Again, if you are not putting yourself or children in danger this is probably the best approach

This part is CRITICAL. Do not do anything that could tip him off to your plan. Do not make any phone calls or e-mails to attorneys, shelters, social service agencies, banks, etc. that you would not normally make from your home or cell phone. Go to a public place and use a pay phone. Be adamant that the attorney not call you at home–they are sensitive to this and should comply. Do not discuss your plan with anyone before you go. Any information you collect about your finances, etc. should be kept in a very private place or mailed to your mom. Do not start hoarding $ or altering your spending. Make plans for summer activities for the kids as your normally would. Maintain your routine as if nothing has changed. The most dangerous time in an abusive relationship is when the victim tries to leave. I know you are under tremendous stress but please use every ounce of caution you can. I will remember you in a daily prayer to St. Michael the Archangel–a source of great protection.
[/quote]

Man! You know too much! But I second everything you say here.


#15

I left my husband but my son was older and able to take care of himself after school, etc. Before I did this I went to a counselor for several sessions. My ex was emotionally but not physically abusive. You should go see a lawyer. You may be able to stay in the home with your children and your husband may be forced to leave. I don’t know exactly what this would entail legally.


#16

God be with you. I don’t have advice, I just wanted to let you know that I’ll pray for you and your children.


#17

You may want to have a police officer there when you move out or ask him to move out just for your own safety.

Be strong.


#18

Lots of gratutitous advice here for someone who makes a few simple statements about her husband’s “controlling behaviour”. He doesn’t want his youngest in child care. Well, that’s a fair enough standard to aspire to. The inference is that the older kids were never in child care. Why the sudden need for the youngest one to go into care? Are there financial problems? The OP states she is afraid of her husband, but she details no history of physical abuse. I get the feeling that there is more going on in this relationship than meets the eye. So, excuse me if I appear somewhat cynical, but there are other kids involved and what is their relationship with their father like? I ask, because taking them away from their father is a very serious thing and too many women do it as a shield behind which they conceal their own discontent and selfishness.

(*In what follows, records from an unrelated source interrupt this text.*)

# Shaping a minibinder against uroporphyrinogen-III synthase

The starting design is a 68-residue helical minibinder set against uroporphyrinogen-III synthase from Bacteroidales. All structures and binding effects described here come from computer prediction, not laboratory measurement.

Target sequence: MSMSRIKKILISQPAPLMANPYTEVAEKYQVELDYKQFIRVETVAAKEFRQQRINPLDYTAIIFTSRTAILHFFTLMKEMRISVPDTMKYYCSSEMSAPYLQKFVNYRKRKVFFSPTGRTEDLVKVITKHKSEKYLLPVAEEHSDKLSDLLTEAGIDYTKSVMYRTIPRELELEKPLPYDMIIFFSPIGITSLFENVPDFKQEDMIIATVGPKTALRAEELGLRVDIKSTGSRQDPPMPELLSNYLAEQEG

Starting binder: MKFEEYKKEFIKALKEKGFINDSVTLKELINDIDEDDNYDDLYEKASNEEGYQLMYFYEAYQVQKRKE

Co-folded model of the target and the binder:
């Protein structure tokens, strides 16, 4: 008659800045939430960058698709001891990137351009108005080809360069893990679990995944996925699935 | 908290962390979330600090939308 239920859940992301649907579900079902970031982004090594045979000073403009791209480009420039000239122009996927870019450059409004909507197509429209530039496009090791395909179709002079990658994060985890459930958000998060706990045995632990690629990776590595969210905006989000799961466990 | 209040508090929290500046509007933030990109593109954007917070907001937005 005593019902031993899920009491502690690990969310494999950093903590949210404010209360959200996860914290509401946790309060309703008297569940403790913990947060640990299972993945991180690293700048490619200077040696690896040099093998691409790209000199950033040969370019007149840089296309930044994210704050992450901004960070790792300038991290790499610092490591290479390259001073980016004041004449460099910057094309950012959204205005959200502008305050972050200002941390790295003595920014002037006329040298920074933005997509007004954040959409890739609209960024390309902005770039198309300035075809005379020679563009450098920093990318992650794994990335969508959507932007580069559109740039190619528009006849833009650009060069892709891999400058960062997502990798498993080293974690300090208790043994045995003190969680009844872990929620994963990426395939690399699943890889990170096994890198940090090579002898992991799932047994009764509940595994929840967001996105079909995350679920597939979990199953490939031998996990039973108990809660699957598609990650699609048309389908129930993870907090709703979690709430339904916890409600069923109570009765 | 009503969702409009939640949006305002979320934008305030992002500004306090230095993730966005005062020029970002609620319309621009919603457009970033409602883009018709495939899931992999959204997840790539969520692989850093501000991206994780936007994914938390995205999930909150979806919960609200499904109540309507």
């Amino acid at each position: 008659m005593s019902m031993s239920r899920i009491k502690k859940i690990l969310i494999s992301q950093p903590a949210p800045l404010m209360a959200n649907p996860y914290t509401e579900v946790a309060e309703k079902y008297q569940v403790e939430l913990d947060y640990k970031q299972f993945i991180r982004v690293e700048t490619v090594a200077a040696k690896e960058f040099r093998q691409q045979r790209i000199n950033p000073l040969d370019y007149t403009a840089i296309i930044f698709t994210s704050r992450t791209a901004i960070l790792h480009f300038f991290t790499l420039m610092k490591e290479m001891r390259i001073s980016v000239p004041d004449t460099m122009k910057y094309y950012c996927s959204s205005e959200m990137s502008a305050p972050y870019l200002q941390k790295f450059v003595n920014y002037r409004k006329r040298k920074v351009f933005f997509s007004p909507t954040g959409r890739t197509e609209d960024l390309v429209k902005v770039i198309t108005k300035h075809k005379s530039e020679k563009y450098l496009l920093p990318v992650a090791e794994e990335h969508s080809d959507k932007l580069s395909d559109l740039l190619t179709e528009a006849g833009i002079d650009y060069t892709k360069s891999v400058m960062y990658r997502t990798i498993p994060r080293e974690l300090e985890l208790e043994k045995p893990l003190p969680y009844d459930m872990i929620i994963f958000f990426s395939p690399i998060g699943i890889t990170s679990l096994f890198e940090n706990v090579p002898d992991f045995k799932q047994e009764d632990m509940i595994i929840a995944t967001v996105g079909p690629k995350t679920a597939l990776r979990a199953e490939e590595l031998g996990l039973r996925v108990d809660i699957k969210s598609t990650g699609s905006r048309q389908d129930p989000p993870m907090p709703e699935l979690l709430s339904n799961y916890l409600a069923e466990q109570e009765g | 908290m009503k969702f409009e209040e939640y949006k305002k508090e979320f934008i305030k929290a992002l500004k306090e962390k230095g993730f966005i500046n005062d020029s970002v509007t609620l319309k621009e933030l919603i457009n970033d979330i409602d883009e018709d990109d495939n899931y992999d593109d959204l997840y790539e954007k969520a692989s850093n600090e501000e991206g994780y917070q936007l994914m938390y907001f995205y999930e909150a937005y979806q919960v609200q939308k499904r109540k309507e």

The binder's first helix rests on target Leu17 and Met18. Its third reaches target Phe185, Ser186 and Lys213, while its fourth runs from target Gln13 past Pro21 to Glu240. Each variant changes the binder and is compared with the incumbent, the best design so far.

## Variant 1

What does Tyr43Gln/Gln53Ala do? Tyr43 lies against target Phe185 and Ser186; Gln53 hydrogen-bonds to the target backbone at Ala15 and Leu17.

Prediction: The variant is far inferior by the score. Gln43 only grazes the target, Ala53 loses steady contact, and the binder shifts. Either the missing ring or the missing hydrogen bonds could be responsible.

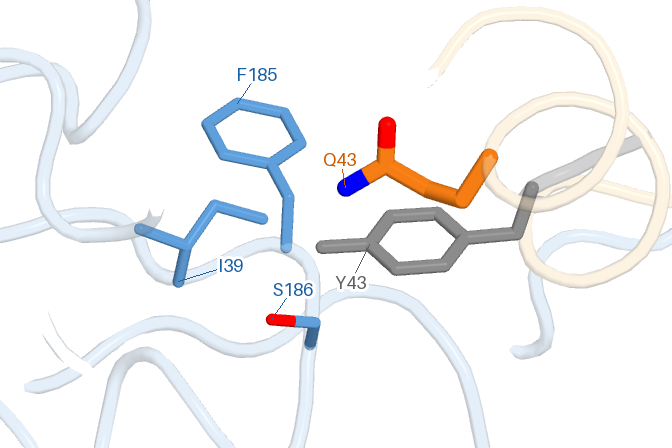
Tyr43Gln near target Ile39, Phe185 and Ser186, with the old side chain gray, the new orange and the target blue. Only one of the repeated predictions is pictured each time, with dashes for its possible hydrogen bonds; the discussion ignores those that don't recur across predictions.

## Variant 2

So easy to destroy. Much harder to nurture.


#19

Um this thread is over 4 years old. Dulcissima has already had a declaration of nullity from this relationship I believe. By the way someone doesn’t have to hit you to make you afraid of them.


#20

rayne, thanks for pointing this out to me. I hadn’t taken notice of the dates at all. My apologies to all. :blush:

You are correct that someone doesn’t have to hit you to make them afraid of you. However, my point is that it is sometimes too easy to go around offering advice when we don’t have all the facts and so that advice can be gratuitous. Enough said. Hopefully this will fade away and not cause anyone any grief.